**Your objective**
Each line of the data below containing "phosphatase" needs to be listed.

Dataset entries:

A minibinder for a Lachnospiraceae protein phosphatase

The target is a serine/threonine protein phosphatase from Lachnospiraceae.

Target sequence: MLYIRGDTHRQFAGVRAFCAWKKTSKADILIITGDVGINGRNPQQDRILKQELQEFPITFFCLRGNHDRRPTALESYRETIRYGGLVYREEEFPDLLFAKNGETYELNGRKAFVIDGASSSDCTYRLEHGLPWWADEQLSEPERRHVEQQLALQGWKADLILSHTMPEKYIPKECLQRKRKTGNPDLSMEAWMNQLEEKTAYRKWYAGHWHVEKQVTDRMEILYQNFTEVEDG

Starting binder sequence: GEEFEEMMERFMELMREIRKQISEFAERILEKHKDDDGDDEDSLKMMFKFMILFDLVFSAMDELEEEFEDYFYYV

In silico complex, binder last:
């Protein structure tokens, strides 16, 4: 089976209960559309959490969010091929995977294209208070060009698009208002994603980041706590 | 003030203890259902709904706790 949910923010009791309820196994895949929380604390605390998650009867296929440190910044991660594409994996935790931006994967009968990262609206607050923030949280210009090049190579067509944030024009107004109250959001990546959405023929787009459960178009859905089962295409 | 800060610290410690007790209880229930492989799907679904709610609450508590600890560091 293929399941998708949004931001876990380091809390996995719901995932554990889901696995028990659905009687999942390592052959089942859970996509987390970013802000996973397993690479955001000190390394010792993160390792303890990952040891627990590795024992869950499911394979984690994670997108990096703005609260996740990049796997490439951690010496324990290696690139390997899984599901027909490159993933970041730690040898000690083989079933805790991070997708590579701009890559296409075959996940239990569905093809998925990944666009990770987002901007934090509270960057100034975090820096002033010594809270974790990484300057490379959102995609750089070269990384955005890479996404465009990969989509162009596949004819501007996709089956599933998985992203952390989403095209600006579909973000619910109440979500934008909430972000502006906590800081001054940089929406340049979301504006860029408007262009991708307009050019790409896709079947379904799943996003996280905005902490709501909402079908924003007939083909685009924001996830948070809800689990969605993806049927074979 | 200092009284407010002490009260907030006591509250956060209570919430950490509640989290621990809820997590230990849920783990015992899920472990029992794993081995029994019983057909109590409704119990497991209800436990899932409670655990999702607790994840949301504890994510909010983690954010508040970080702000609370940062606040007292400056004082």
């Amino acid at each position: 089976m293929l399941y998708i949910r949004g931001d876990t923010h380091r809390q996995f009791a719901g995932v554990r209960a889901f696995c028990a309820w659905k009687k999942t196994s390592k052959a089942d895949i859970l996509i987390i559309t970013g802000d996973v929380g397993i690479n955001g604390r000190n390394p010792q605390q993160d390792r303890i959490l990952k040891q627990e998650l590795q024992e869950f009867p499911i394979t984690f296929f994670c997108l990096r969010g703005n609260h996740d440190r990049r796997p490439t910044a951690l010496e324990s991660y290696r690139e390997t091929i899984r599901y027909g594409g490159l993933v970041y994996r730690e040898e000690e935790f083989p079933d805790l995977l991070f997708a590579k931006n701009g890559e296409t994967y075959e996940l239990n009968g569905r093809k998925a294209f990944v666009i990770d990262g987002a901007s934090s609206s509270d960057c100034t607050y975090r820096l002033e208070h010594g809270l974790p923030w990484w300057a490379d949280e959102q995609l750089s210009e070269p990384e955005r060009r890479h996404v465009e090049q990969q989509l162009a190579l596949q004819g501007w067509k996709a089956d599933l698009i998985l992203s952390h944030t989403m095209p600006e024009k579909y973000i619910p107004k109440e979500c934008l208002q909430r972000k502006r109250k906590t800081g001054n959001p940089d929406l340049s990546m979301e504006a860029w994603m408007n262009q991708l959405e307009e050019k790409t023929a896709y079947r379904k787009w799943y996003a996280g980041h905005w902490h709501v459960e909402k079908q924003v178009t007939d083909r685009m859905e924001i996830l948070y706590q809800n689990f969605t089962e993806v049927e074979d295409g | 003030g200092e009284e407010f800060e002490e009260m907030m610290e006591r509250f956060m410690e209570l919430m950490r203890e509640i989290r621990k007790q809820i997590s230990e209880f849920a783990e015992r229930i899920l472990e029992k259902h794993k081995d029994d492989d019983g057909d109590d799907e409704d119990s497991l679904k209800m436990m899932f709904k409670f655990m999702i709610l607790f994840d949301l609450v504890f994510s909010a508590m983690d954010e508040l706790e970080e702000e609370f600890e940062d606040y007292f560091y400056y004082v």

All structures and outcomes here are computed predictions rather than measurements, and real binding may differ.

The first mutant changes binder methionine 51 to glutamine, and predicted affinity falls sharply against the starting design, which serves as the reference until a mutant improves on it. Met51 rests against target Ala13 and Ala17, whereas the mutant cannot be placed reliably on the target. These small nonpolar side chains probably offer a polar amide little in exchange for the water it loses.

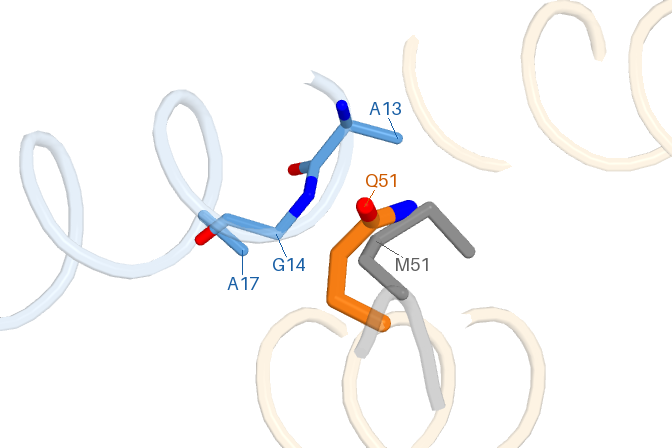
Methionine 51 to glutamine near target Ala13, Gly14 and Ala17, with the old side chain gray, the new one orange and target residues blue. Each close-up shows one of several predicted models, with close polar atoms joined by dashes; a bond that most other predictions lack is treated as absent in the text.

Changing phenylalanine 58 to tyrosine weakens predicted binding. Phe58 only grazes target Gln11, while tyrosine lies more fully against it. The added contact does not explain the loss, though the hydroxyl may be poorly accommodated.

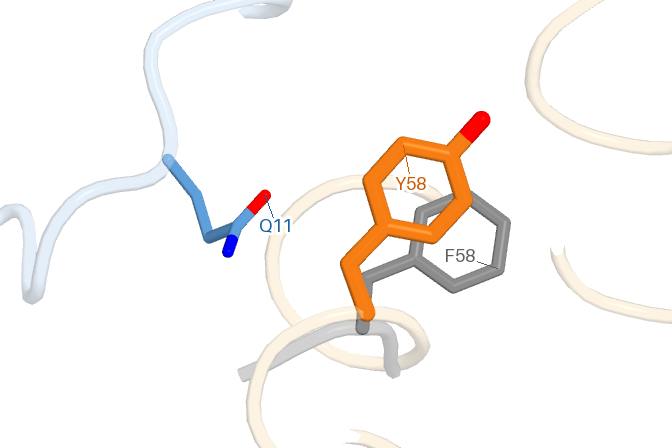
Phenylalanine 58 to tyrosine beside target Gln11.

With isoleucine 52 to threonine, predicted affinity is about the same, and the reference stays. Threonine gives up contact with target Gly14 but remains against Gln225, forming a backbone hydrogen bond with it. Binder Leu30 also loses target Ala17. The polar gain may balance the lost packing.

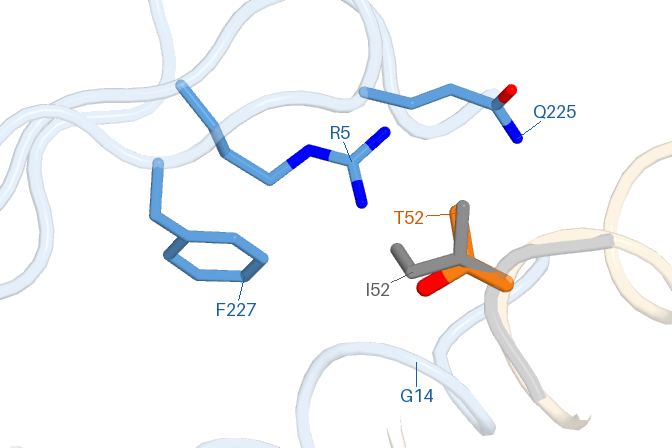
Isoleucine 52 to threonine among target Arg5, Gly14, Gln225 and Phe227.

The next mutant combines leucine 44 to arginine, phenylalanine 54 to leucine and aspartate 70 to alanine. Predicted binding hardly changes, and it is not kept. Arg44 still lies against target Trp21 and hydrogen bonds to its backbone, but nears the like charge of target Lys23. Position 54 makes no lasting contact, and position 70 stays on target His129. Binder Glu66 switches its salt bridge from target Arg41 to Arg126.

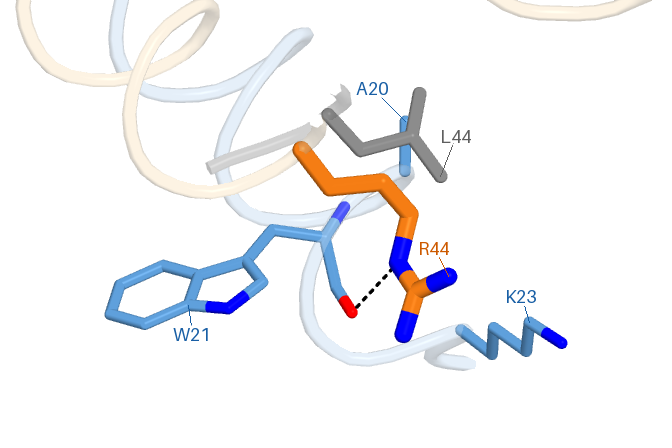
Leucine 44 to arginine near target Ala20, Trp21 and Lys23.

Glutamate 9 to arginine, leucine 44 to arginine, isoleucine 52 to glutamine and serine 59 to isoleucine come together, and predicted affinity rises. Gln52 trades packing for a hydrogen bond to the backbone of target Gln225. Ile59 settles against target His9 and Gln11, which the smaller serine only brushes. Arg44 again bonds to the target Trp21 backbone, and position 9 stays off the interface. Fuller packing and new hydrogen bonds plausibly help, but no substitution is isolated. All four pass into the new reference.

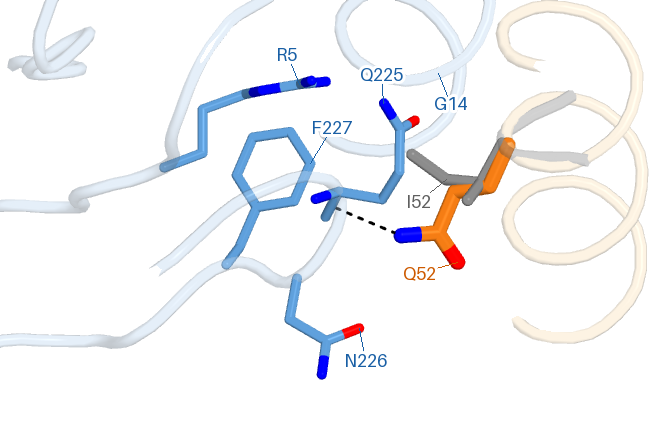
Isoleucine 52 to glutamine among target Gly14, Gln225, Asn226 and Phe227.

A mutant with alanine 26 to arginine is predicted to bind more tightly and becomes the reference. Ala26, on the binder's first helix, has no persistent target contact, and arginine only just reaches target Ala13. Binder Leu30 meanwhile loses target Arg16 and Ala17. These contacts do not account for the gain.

**Solved problem**
A minibinder for a Lachnospiraceae protein phosphatase
The target is a serine/threonine protein phosphatase from Lachnospiraceae.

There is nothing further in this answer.